**EXERCISE AIM:** Transcribe exactly the lines from the one containing "Residues were numbered" through the end of the data, both included. Leave out pictures.

Saved data entries
▶

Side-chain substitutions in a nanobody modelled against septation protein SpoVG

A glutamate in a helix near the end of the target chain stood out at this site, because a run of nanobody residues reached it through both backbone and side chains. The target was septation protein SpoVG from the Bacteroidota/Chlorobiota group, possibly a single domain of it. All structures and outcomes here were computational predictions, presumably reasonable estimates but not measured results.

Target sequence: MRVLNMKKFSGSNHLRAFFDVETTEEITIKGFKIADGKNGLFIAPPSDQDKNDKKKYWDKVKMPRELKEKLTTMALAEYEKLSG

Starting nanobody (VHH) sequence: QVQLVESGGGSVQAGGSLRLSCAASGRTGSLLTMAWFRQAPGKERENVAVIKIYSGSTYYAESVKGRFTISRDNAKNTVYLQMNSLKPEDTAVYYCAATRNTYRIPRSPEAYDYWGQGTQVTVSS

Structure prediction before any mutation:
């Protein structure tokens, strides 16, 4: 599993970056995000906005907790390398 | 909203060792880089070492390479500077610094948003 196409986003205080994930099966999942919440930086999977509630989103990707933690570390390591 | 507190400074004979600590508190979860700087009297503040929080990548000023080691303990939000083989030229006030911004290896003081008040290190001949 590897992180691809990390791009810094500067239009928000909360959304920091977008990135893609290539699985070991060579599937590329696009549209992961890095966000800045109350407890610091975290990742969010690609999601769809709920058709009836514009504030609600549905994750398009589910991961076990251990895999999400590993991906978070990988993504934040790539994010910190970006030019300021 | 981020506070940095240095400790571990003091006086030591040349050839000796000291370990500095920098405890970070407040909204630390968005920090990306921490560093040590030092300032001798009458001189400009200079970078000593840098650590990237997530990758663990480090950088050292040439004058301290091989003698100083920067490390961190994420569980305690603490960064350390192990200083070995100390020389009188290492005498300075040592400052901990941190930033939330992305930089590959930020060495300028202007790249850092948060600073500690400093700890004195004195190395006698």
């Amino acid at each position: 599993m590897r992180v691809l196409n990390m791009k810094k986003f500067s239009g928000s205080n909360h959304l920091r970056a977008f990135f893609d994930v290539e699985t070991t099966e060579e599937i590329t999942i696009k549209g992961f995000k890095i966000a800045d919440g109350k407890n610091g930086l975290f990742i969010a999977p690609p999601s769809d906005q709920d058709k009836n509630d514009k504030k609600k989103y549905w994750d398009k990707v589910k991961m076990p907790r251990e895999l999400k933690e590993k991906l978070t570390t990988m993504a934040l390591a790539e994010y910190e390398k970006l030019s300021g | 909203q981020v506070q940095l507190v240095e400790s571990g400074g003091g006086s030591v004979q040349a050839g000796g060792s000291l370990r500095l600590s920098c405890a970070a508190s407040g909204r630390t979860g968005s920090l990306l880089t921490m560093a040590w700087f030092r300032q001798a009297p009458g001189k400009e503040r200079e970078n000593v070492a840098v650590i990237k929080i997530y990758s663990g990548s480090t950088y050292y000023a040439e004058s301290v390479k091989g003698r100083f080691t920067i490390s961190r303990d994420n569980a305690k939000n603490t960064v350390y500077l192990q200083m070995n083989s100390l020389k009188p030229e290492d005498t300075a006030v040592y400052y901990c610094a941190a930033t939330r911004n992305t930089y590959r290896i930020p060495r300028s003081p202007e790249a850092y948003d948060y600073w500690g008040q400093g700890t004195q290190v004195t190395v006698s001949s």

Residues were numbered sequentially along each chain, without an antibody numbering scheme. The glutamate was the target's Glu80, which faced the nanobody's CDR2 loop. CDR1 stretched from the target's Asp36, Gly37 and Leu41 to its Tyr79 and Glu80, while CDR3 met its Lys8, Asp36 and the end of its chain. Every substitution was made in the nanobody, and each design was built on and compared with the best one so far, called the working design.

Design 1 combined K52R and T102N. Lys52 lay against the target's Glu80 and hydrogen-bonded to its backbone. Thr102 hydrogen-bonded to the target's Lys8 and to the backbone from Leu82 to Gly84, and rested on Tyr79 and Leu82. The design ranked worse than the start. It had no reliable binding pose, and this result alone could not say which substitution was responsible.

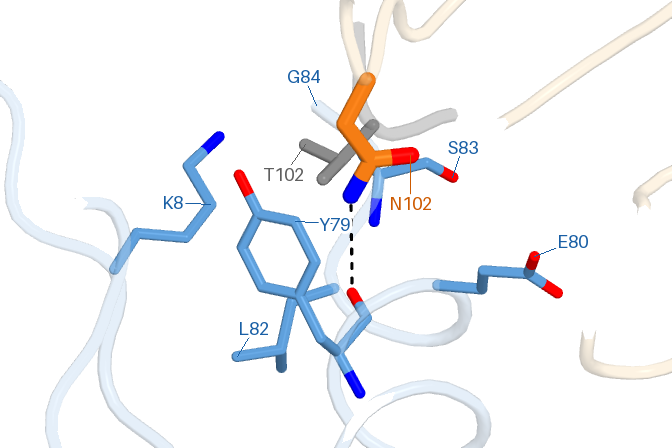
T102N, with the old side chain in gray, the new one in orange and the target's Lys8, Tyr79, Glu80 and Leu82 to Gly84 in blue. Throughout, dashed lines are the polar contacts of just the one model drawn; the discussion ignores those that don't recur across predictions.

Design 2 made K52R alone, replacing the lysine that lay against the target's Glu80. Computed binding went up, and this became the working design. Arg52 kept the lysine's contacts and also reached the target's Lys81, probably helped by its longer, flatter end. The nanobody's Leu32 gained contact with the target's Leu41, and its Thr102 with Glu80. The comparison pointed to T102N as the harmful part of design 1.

◀

**ANSWER TO THIS EXERCISE:**
Residues were numbered sequentially along each chain, without an antibody numbering scheme. The glutamate was the target's Glu80, which faced the nanobody's CDR2 loop. CDR1 stretched from the target's Asp36, Gly37 and Leu41 to its Tyr79 and Glu80, while CDR3 met its Lys8, Asp36 and the end of its chain. Every substitution was made in the nanobody, and each design was built on and compared with the best one so far, called the working design.

Design 1 combined K52R and T102N. Lys52 lay against the target's Glu80 and hydrogen-bonded to its backbone. Thr102 hydrogen-bonded to the target's Lys8 and to the backbone from Leu82 to Gly84, and rested on Tyr79 and Leu82. The design ranked worse than the start. It had no reliable binding pose, and this result alone could not say which substitution was responsible.

T102N, with the old side chain in gray, the new one in orange and the target's Lys8, Tyr79, Glu80 and Leu82 to Gly84 in blue. Throughout, dashed lines are the polar contacts of just the one model drawn; the discussion ignores those that don't recur across predictions.

Design 2 made K52R alone, replacing the lysine that lay against the target's Glu80. Computed binding went up, and this became the working design. Arg52 kept the lysine's contacts and also reached the target's Lys81, probably helped by its longer, flatter end. The nanobody's Leu32 gained contact with the target's Leu41, and its Thr102 with Glu80. The comparison pointed to T102N as the harmful part of design 1.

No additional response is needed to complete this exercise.